Xreal's Project Aura Will Support Google's Android XR Via Tethered Puck
Xreal's Project Aura will support Google's Android XR via a tethered compute puck with a Qualcomm Snapdragon chip.


Xreal just announced Project Aura, new glasses that will support Android XR via a tethered compute puck.
Android XR is Google's new operating system designed to both compete with Meta's Horizon OS and power smart glasses. Announced during Google I/O just now, Project Aura is the second revealed Android XR device, after Samsung's headset, and the first to use a transparent display system, known as optical see-through AR.
Xreal is staying tight-lipped on specific details of Project Aura, sharing only the above image of the design while confirming that it will support Android XR via a tethered compute puck with a Qualcomm Snapdragon chip.
The design shown for Project Aura resembles the existing 3DoF Xreal One display glasses but with a camera on each temple, pointed slightly downwards, and another camera in the center of the lenses facing forwards.
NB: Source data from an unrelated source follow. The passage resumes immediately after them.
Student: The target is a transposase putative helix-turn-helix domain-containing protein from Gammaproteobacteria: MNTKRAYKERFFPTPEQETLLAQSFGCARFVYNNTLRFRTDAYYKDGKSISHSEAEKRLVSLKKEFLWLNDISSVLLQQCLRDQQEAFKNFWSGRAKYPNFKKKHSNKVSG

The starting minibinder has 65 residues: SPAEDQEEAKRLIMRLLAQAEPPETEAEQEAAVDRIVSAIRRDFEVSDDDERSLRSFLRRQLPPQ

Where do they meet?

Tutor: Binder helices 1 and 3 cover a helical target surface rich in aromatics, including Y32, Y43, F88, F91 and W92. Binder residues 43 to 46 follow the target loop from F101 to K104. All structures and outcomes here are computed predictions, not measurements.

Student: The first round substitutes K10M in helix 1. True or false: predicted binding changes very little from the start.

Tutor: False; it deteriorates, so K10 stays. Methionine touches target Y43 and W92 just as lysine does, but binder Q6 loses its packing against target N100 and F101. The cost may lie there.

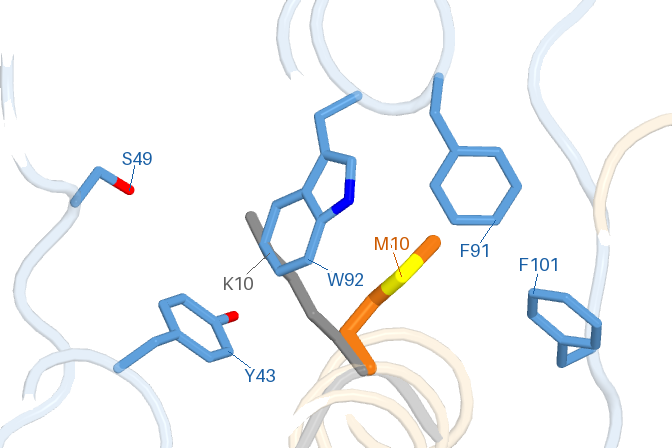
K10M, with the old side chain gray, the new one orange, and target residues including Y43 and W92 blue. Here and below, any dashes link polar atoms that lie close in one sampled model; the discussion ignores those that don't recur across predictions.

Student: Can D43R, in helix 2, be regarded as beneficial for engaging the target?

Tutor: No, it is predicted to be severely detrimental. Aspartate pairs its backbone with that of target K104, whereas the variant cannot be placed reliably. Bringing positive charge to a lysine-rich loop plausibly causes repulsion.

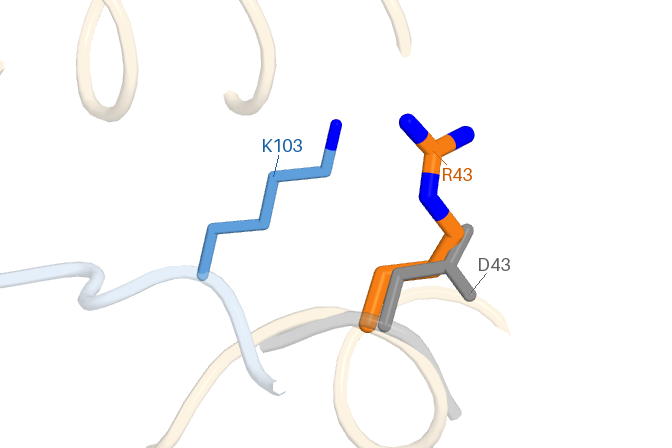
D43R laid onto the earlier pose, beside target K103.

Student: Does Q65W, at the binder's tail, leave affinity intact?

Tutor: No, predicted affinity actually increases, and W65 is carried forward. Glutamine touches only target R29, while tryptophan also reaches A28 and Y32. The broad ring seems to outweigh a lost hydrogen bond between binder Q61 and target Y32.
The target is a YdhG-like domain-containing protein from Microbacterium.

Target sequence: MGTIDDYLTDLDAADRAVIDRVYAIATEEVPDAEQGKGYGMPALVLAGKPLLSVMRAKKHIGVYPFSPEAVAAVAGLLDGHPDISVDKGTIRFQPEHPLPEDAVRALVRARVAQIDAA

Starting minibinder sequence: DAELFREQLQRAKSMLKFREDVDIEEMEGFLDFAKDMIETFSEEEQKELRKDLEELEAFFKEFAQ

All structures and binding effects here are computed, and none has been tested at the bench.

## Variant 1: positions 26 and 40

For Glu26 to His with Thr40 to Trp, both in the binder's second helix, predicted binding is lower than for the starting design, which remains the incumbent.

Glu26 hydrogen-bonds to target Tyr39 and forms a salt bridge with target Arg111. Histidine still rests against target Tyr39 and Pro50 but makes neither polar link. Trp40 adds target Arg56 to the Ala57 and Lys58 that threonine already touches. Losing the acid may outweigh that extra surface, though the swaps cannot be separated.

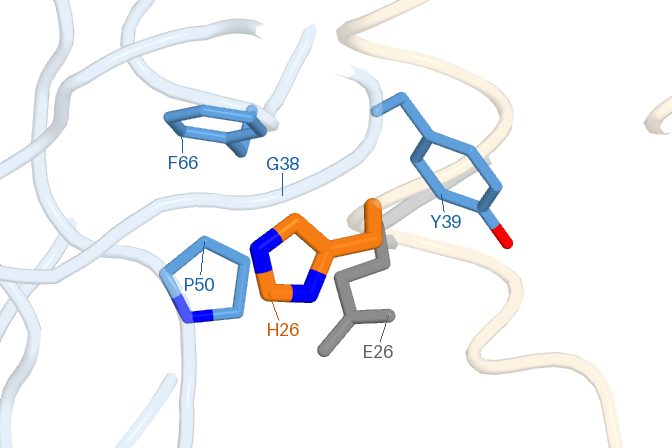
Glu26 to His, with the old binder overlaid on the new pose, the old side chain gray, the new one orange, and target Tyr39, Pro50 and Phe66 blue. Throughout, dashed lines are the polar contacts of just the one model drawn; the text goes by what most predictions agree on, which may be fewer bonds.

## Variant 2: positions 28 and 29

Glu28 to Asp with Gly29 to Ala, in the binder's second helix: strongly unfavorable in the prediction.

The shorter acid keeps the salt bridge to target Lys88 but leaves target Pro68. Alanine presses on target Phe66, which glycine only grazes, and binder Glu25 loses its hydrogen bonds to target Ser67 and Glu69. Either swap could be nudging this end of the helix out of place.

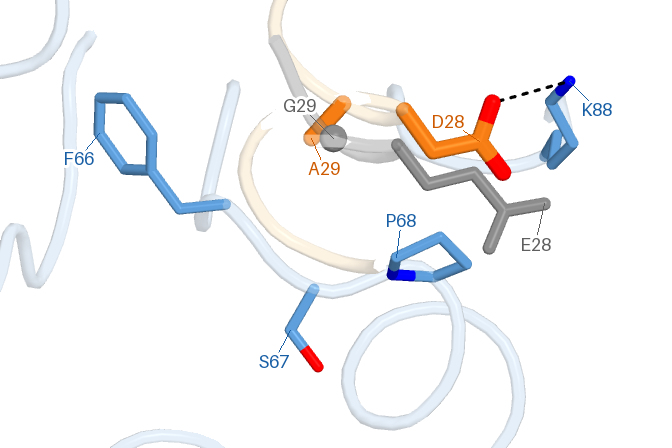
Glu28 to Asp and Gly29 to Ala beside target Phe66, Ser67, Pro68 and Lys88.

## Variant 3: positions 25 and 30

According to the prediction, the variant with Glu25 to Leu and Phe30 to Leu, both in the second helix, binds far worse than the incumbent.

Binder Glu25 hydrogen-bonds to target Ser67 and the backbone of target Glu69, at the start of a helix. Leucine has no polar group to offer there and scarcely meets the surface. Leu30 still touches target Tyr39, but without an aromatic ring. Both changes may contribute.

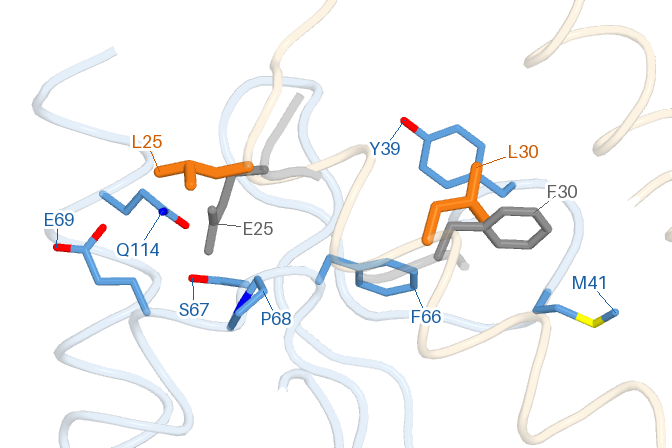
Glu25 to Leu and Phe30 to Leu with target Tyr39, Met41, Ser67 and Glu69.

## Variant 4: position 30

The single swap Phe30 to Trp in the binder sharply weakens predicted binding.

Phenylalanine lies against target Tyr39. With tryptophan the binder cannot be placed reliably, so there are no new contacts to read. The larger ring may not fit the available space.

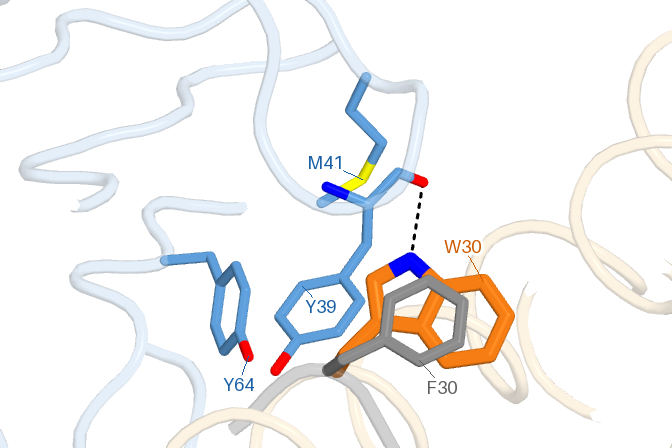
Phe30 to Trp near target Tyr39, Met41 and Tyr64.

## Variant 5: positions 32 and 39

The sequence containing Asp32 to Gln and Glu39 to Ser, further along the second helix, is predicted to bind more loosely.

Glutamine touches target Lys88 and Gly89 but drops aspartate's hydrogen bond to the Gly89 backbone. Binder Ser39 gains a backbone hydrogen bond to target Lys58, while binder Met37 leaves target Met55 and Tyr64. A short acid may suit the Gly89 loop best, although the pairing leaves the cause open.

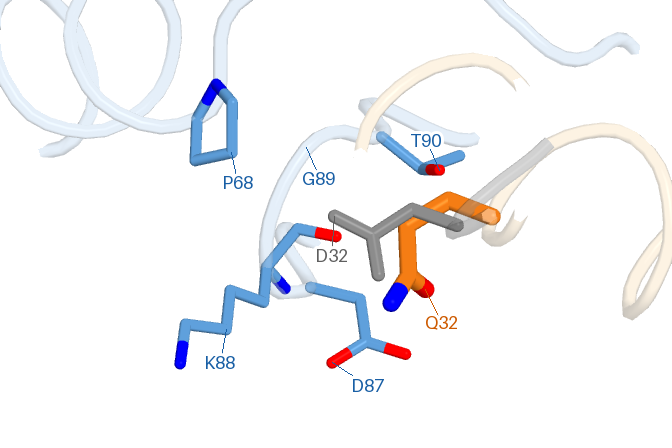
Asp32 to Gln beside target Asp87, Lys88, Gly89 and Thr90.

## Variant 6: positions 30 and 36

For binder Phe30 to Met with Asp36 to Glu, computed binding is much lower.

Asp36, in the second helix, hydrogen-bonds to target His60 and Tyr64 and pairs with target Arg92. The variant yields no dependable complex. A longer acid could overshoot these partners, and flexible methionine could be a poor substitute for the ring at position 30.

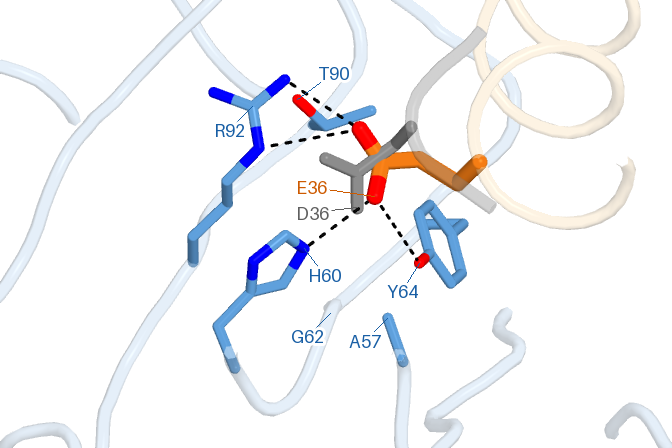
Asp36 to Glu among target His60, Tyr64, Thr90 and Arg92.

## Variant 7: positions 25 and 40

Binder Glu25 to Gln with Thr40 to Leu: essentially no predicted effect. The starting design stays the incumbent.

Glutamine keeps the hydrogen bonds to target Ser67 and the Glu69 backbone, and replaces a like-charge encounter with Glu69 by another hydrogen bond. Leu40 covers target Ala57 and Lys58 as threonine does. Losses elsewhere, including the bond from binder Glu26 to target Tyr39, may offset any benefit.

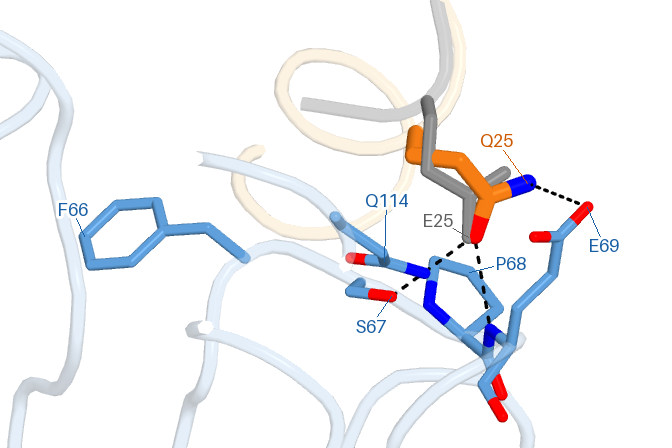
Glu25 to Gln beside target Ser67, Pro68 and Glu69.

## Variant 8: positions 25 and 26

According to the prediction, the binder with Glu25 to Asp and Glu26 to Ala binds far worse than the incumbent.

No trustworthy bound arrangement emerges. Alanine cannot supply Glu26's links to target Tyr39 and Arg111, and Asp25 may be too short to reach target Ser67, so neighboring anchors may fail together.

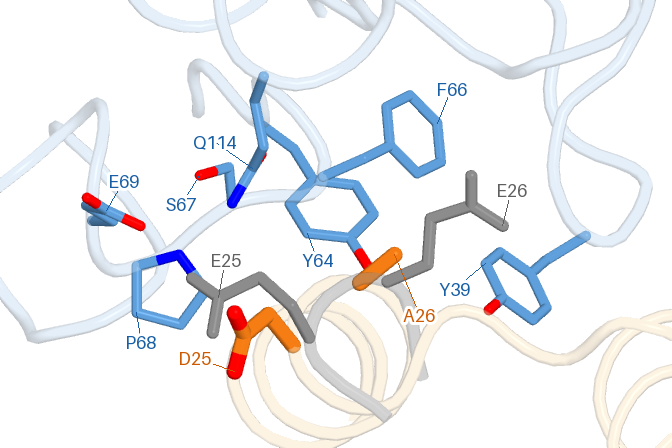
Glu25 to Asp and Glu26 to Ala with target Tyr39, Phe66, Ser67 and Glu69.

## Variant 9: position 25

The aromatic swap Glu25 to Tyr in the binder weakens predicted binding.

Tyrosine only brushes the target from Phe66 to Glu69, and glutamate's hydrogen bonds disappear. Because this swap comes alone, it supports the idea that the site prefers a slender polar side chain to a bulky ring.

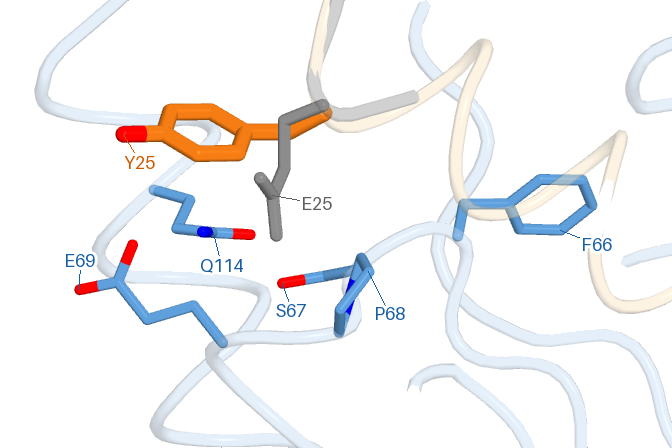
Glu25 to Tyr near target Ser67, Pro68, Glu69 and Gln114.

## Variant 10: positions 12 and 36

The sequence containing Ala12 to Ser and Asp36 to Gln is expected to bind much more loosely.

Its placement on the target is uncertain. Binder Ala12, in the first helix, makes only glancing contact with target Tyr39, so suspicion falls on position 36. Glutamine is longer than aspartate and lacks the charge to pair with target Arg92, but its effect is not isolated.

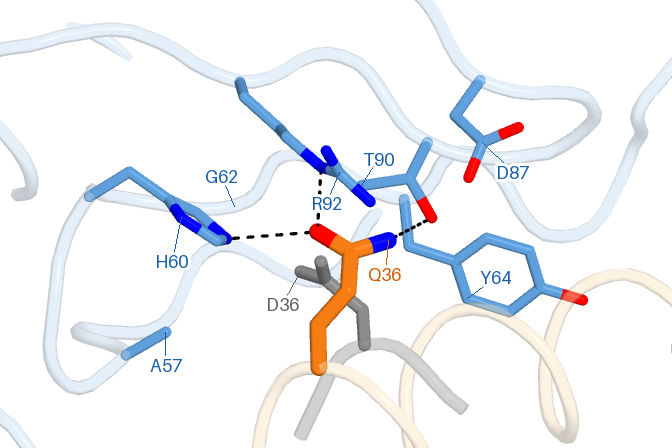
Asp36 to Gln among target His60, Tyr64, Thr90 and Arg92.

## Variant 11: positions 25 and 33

Those side cameras are likely for 6DoF positional tracking and hand tracking, while the central camera is likely for taking photos and videos, as well as for multimodal with Google's Gemini AI.
Note that while Xreal devices are designed to look like sunglasses, they sit much further out from your eyes than real glasses, and thus are a markedly different device category than the AR glasses in development at Meta and Apple. Those future AR glasses use a display technology called waveguides to sit as close to your eyes as regular glasses, while Xreal uses a far cheaper but also far bulkier approach called birdbath optics. They also block out most light, so can't be used as regular indoor glasses at all.
Xreal says it will reveal more details about Project Aura at Augmented World Expo (AWE) in June, and UploadVR's Don Hopper will be there to try it out.
UPDATE: Xreal confirmed to CNET that the mystery tethered device would be a new compute puck, and this article has been updated to reflect that.